• **Task objective**: Your output should be the lines below from the one holding "Analyst: Predicted binding" through the one holding "Engineer: How about", transcribed exactly, with no pictures.

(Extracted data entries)

★ ★ ★

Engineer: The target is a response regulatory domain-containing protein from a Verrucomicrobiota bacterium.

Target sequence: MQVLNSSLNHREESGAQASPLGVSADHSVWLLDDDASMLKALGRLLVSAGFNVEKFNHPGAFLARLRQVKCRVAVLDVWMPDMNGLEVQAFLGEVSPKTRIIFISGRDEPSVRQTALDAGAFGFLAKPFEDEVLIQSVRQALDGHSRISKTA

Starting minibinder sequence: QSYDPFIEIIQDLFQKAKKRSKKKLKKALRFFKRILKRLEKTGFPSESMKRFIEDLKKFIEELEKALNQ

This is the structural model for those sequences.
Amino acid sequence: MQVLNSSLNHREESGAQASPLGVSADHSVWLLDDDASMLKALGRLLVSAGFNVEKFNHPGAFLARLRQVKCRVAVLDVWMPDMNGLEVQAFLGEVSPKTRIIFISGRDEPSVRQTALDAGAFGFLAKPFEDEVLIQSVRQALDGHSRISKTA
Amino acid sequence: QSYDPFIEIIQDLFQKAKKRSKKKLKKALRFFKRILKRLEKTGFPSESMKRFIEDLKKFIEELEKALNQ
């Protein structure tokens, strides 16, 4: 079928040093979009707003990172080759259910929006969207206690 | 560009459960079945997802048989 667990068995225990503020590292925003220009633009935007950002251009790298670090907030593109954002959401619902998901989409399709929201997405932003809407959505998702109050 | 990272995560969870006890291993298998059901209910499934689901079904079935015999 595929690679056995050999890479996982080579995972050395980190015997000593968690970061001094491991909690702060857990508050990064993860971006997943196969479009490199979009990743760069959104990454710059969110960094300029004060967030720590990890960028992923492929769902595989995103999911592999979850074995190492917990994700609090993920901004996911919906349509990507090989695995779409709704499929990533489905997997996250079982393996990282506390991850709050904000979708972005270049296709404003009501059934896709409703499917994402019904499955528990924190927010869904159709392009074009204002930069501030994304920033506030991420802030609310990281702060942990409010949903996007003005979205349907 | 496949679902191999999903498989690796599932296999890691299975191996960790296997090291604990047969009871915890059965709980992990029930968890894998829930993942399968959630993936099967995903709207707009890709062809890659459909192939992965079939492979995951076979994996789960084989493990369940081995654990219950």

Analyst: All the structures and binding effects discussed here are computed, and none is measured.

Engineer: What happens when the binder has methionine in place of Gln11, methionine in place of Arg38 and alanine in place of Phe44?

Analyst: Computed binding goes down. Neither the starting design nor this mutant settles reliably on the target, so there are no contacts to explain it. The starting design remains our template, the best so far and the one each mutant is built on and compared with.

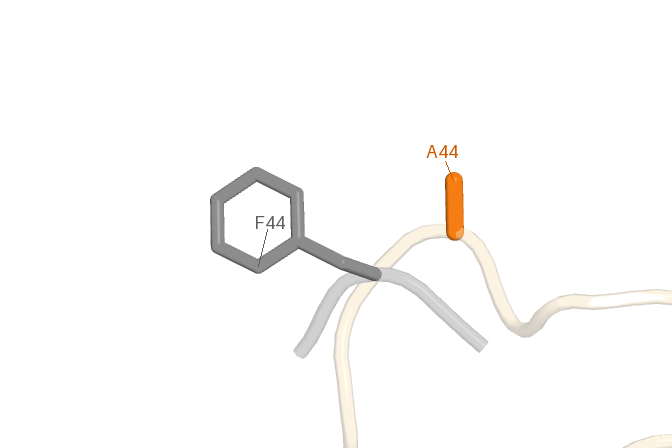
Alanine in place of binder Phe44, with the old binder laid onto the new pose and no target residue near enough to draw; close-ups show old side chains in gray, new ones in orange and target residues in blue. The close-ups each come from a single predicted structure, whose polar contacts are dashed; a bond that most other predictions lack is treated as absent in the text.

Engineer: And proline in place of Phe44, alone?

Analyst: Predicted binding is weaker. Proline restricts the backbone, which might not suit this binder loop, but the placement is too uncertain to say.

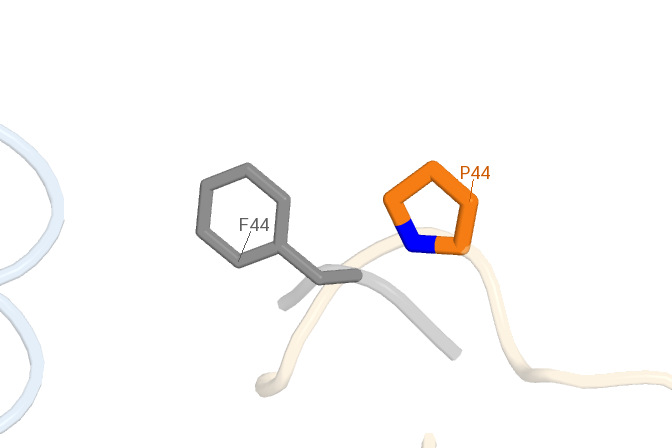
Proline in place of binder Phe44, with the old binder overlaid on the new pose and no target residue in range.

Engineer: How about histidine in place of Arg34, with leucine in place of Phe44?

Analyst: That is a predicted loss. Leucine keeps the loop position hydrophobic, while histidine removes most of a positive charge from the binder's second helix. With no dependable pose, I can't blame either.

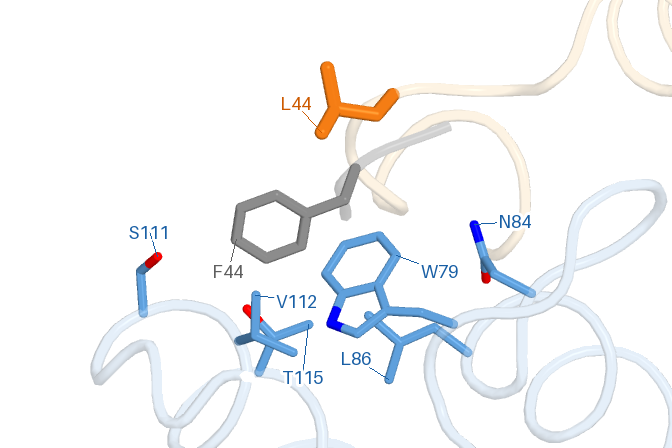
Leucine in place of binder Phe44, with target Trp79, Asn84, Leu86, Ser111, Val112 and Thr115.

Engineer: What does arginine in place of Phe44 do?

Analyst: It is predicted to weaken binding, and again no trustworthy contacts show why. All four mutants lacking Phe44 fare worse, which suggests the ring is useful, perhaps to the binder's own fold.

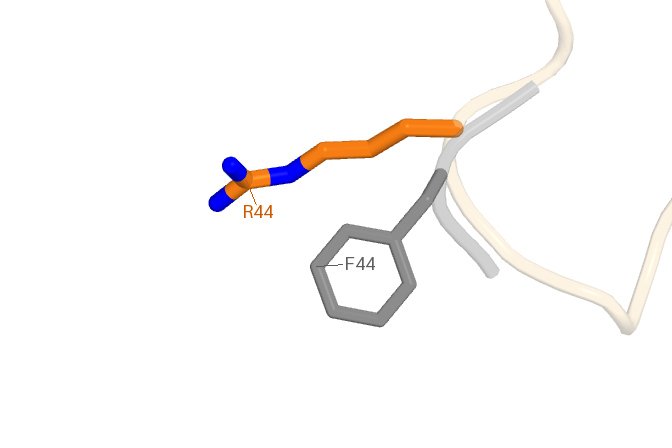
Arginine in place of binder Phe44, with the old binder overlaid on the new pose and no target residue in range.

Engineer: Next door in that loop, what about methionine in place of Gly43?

★ ★ ★

• **Task answer**:
Analyst: Predicted binding is weaker. Proline restricts the backbone, which might not suit this binder loop, but the placement is too uncertain to say.

Proline in place of binder Phe44, with the old binder overlaid on the new pose and no target residue in range.

Engineer: How about histidine in place of Arg34, with leucine in place of Phe44?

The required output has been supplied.